Generally speaking, today, no matter whether a Chinese actually encountered an African in his or her life, the impression has already been pre-occupied with negative images over the Africans from the media, movies and some shallow knowledge of the colonial history. They often think Africans are ugly, poor, crazy, uneducated and violent. Most of the Chinese would never want to deal with them. I believe in the mind of some policemen in Guangzhou who have probably been tired of dealing with the illegal activities incurred by the African community, ”African people must go back and give a cleaner place back to us.”
The situation is laying a clear picture in front of us. On one side, government officials talk about people-to-people exchange and praise the historical friendship between China and Africa. On the other side – the grassroots side – Chinese people continuously impose their discrimination against Africans through words and actions; and Africans under such suppression have no choice but to riot and strive for their basic human rights in China. Or thousands of miles away, some African government may even decide to raid the Chinese trader communities in order to retaliate.
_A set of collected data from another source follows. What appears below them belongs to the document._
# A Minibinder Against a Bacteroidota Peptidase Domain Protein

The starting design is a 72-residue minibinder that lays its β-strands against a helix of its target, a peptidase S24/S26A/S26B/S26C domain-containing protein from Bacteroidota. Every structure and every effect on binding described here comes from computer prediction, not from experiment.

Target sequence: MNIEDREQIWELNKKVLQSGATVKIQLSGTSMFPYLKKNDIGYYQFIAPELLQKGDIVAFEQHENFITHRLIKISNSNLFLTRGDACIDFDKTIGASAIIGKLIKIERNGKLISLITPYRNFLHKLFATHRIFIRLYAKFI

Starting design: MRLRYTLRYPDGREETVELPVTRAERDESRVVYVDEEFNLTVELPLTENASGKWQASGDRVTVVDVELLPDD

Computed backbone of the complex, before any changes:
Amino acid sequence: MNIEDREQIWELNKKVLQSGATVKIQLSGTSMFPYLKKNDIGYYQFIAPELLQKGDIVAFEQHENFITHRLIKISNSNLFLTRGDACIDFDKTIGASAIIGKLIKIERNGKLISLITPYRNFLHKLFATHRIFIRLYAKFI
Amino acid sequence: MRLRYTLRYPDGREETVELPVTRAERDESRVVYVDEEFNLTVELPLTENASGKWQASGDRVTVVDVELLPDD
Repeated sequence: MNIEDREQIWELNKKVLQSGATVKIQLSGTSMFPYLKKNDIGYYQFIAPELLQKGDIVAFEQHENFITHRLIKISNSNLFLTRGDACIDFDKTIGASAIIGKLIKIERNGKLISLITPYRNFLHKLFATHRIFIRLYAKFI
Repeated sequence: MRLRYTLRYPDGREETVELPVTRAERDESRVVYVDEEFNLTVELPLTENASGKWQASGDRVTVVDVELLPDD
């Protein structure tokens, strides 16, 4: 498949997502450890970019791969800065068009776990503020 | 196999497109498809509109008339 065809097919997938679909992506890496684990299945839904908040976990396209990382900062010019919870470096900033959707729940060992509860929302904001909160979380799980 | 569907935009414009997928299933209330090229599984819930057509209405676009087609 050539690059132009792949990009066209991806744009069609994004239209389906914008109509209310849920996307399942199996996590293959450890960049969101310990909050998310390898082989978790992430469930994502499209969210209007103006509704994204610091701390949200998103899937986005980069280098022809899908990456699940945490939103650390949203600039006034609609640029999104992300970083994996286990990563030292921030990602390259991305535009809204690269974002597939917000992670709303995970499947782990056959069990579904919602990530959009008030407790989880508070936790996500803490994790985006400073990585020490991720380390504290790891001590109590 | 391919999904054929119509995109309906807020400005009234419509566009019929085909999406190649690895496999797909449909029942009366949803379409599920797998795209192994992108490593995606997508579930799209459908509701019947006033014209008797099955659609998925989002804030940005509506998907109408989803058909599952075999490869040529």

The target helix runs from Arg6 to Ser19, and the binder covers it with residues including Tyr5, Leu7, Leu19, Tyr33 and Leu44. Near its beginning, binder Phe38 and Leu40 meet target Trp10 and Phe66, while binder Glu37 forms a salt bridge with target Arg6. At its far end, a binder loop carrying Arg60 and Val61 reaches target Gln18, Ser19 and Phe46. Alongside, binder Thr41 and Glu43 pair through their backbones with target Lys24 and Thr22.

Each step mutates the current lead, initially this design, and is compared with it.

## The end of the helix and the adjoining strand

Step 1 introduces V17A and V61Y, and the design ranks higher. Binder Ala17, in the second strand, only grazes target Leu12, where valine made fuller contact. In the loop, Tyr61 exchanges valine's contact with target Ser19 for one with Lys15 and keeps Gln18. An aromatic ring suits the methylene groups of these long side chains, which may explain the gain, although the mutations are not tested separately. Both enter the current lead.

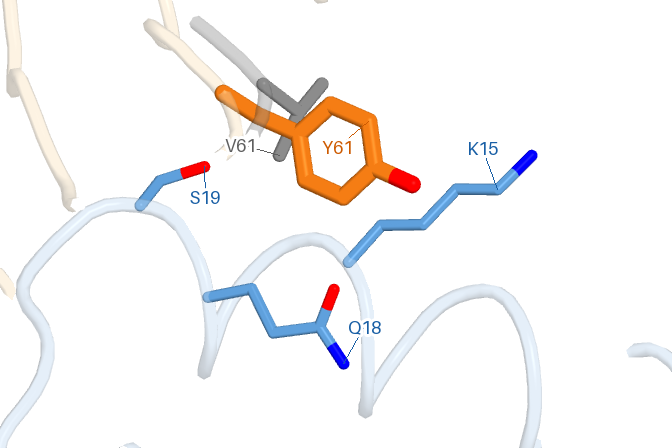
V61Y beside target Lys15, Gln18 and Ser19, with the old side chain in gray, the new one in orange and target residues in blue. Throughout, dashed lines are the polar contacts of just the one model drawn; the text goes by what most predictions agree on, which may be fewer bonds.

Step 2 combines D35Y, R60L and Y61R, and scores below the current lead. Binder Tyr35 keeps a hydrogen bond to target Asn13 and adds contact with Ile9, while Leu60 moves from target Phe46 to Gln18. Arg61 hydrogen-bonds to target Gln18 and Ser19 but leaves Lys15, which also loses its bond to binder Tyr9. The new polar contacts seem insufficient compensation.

What a messy picture of misunderstandings! When will the vicious circle stop?
UPDATE: Jun 20th, 2012
Additional thoughts: I hope to let the Africans in China know this. When protesting in the public, it is really not wise to block the road to cause traffic congestion. Chinese people are not used to public protest, and they wouldn’t tolerate a group of foreigners (especially Africans who they dislike) to block the traffic in China for any justified reason. Given the discrimination against Africans amongst the general public, what Africans were doing on the 19th June will only increase Chinese’ antipathy against the African communities in Guangzhou.  I have already seen Chinese commenting on this incident online, and the comments are generally negative, nationalist and racist. We shouldn’t let this trend to continue.